For Project 1, I chose
the topic of audience with my three artifacts being a news podcast
(specifically CNN), a book and social media (twitter, Facebook, Snapchat,
Instagram, etc.). These 3 artifacts are platforms that assist an audience to
easily receive rhetoric, but all influence the receiver differently due to the
variety of technology. Besides speeches, these artifacts are probably some of
the most common places an audience could retrieve or be impacted by rhetoric. I
don’t find a common thread or trend amongst them, besides the podcast and
social media requiring strictly digital access by the audience. Most of these
artifacts are constantly being updated and modified, and allow for instant gratification
of information. Edbauer’s article helps us to conclude that the role circulation is essentially eternal
and is influenced by outside factors that can allow devices or texts to
reappear at a later date.
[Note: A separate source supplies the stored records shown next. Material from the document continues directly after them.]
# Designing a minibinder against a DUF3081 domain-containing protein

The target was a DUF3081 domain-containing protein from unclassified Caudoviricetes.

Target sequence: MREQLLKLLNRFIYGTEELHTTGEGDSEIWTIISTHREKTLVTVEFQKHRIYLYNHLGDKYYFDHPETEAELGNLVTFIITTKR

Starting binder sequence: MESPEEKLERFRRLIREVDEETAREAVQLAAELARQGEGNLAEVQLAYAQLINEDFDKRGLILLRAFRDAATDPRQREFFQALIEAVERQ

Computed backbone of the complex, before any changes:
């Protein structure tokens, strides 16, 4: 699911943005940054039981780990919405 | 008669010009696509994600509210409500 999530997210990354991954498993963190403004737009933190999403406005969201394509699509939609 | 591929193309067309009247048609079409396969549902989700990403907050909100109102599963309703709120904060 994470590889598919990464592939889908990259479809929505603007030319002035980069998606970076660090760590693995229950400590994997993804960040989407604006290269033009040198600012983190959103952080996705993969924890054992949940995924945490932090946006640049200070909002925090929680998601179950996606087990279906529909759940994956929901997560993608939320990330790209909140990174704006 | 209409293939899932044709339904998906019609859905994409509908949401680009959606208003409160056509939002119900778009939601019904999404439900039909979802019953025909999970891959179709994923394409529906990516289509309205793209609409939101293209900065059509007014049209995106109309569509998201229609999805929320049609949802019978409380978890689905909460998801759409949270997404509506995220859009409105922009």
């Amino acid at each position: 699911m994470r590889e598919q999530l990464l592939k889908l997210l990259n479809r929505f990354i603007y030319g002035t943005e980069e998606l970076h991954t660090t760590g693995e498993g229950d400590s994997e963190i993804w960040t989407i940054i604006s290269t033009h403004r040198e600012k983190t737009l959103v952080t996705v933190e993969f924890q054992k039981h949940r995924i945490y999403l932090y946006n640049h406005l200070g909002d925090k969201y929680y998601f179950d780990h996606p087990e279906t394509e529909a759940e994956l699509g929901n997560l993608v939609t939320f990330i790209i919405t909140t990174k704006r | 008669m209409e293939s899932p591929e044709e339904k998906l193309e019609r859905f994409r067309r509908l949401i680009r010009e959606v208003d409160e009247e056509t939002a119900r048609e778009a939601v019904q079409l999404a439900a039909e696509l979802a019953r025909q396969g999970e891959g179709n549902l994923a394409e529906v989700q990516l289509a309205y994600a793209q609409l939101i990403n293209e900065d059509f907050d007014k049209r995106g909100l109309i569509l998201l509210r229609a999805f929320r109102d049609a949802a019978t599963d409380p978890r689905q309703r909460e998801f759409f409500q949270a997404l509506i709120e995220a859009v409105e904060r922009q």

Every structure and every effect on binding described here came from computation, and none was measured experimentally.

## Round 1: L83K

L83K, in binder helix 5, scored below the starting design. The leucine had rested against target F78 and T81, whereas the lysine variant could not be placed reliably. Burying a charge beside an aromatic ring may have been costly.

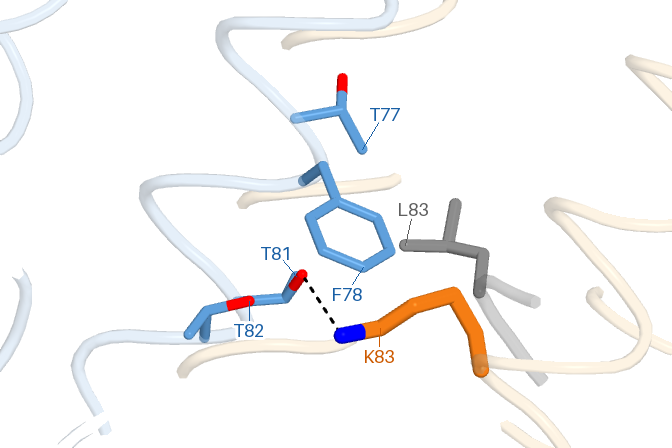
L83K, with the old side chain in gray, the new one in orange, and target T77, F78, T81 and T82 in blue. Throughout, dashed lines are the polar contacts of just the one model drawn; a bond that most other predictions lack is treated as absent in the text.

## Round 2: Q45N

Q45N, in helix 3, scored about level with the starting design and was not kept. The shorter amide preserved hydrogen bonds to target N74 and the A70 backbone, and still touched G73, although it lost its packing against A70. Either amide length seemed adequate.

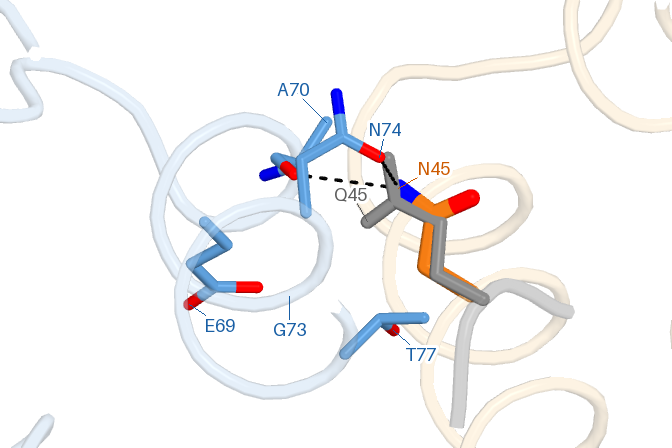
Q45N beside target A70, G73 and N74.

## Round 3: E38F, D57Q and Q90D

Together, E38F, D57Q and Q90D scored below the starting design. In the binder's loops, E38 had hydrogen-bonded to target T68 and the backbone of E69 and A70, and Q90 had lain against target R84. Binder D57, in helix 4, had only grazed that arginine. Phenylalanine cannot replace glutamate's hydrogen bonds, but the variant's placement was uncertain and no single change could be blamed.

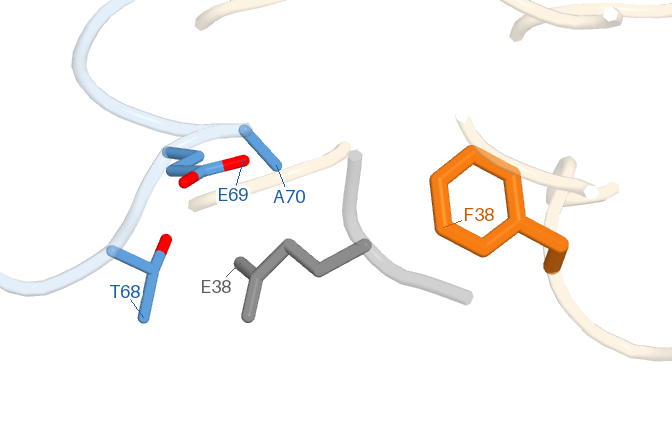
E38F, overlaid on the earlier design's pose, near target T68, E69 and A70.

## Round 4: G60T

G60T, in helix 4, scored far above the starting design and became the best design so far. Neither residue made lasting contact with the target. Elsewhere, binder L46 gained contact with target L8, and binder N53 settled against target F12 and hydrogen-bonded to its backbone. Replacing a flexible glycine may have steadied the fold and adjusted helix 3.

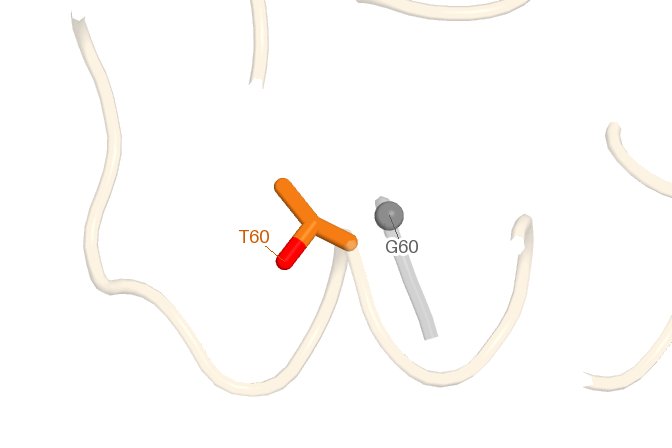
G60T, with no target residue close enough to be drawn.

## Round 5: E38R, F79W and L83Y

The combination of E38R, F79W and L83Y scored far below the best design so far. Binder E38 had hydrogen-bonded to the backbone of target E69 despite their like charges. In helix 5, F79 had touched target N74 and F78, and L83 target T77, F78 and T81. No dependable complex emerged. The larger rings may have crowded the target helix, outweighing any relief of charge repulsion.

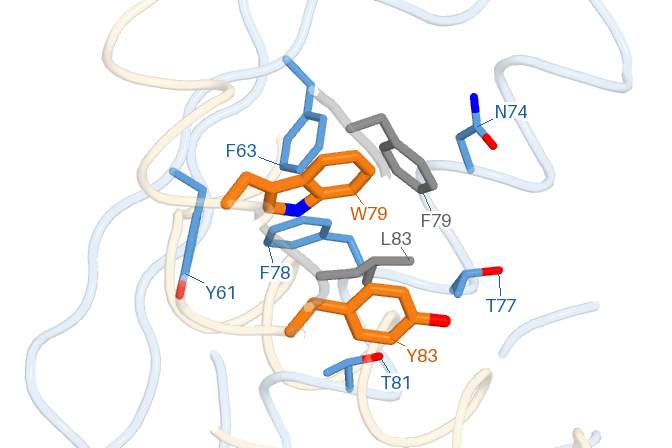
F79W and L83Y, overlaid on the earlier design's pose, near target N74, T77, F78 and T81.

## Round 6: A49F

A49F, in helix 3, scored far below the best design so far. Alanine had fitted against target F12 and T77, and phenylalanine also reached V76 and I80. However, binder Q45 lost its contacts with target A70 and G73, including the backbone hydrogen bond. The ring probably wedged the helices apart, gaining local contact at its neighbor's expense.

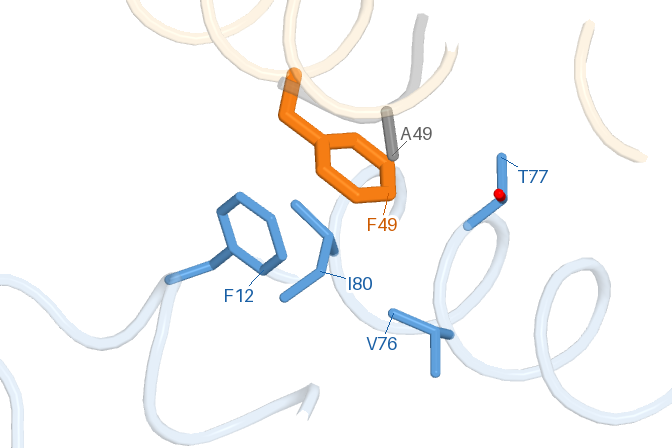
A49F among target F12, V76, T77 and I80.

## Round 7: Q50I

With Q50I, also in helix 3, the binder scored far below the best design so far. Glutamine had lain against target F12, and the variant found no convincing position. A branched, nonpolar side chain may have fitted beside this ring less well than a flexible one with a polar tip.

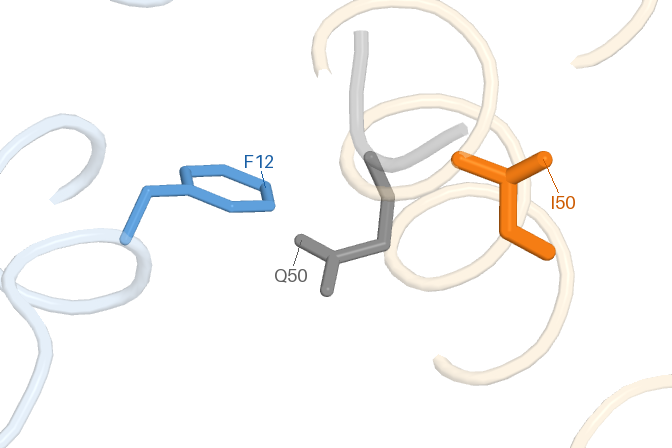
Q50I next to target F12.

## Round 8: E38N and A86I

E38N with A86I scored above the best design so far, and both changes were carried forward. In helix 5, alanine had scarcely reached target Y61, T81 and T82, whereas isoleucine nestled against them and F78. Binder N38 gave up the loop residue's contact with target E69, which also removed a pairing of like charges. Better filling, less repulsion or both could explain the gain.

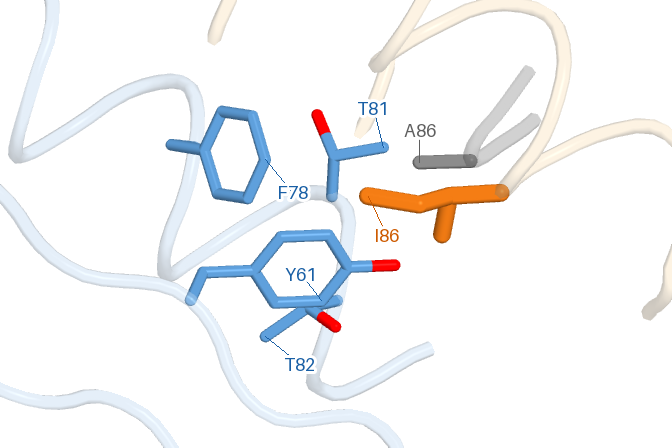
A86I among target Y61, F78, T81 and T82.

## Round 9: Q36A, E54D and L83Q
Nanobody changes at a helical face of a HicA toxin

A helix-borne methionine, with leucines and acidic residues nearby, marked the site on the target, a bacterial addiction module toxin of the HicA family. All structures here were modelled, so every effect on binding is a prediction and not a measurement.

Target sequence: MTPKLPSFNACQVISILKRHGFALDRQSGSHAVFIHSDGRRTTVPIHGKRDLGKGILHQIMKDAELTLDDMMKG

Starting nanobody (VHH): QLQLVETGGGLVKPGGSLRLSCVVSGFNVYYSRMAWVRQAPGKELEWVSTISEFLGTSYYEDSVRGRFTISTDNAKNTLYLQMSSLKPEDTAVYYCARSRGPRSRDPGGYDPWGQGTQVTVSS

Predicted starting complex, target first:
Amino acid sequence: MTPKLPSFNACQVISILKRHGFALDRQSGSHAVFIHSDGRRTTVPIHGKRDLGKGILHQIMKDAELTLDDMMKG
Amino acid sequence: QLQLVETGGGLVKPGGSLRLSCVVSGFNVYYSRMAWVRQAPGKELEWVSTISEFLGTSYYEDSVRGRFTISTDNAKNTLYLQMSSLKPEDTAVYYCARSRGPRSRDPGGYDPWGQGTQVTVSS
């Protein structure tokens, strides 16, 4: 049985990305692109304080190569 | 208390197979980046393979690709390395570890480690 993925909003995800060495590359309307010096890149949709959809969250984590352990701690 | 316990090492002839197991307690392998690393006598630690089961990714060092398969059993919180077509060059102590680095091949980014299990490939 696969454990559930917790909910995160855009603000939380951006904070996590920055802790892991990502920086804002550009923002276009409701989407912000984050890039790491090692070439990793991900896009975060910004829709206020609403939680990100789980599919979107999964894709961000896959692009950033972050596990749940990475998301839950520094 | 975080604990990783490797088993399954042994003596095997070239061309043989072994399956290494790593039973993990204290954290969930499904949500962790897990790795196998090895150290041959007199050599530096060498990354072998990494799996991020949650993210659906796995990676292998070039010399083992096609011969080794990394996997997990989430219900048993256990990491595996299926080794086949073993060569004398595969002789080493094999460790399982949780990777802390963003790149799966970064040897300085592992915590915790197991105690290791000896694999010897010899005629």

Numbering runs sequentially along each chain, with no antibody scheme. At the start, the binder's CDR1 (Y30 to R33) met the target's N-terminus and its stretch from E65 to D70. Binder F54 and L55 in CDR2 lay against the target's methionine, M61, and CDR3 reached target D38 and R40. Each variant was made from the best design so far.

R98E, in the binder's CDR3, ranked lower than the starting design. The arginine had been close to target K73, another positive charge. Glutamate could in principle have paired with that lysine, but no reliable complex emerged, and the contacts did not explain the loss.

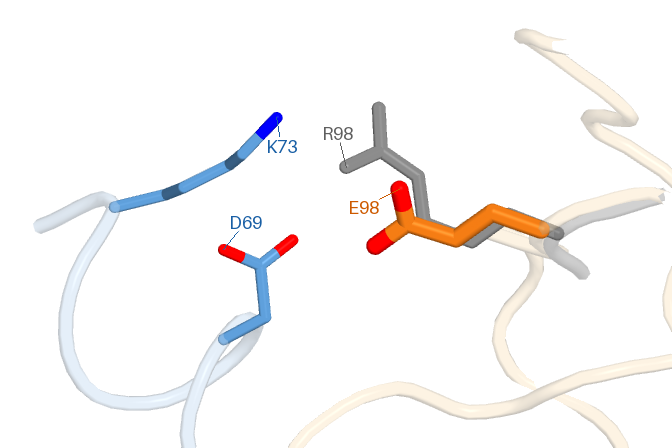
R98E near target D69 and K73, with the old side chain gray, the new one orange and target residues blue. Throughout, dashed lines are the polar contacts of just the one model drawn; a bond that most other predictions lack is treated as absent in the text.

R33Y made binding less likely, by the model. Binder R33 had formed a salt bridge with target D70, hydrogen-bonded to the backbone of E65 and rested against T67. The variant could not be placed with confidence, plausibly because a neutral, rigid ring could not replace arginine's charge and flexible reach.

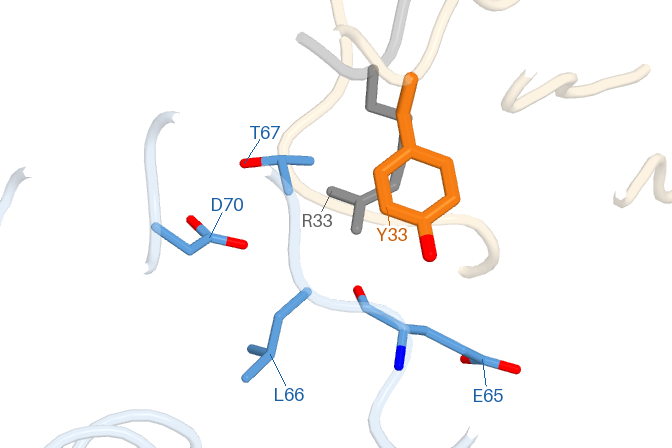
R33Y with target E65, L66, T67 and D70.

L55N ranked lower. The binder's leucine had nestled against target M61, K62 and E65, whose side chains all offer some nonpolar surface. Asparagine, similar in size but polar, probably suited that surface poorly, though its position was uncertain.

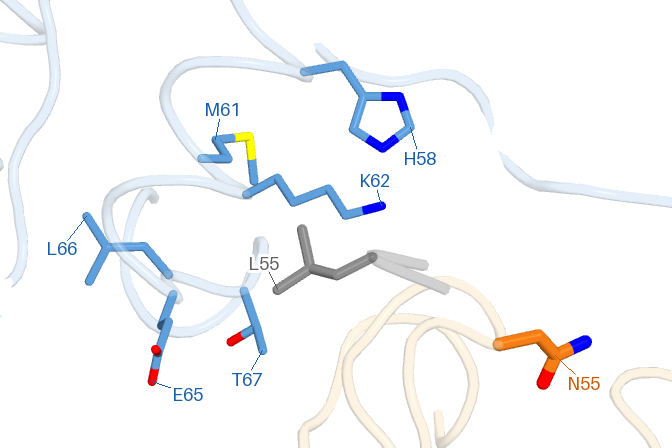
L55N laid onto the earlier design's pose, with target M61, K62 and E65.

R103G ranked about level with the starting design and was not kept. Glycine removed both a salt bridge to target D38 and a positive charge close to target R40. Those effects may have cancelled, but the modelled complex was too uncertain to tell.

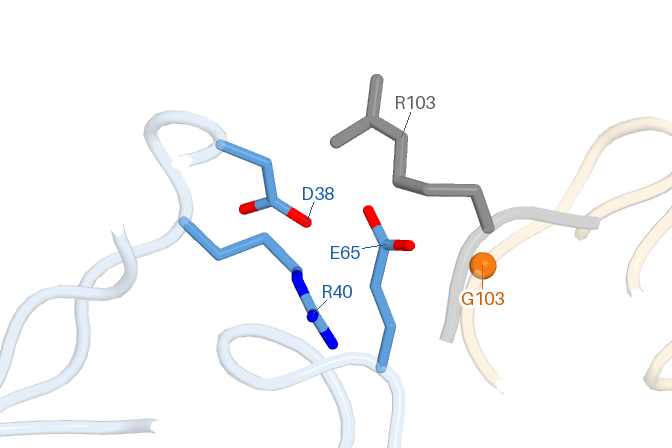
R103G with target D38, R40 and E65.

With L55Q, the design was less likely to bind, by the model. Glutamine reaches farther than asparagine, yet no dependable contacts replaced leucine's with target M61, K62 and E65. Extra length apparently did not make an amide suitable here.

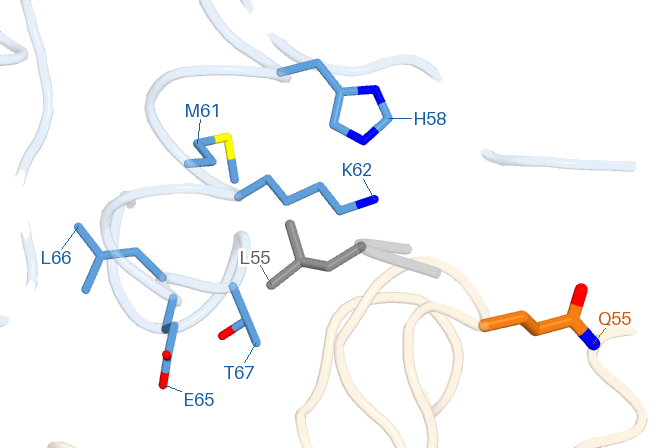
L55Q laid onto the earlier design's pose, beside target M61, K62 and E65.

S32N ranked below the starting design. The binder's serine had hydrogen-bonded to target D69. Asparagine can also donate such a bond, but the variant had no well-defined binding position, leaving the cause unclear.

Gladwell explained without dissing the digital
age entirely, “Paper facilitates a highly
specialized cognitive and social process.” This ties in with one of my
artifacts, the book, because I want to see how an audience receives the
rhetoric when they are physically holding the transportable source and can
enjoy the touch and the feel of their material that make them feel more
involved and aware. Wysocki believes
that design is founded on the fact that all screens and pages posses visual
elements and arrangements that are strategic and persuasive. I find this to tie
in with my social media artifact (as well as the book) because it proves the
presentation of our media (and regular texts) psychology affects how we receive
it and how it influences our attitudes, therefore affecting how an audience
would accept or reject rhetoric.
I think it is really interested that you added that all of your artifacts are constantly being updated and modified. It is so easy today to do such a thing with our information thanks to technology. Something to think about, in regards to how easily information can be shared to an audience, is how accessible information can be and how quickly it can be received and circulated. Not to mention, like Wysocki argues, how visually enticing or easily understood a piece can be. That element alone can be rhetorical to a reader. I think that this will be a really cool project and I like forward to seeing how it plays out!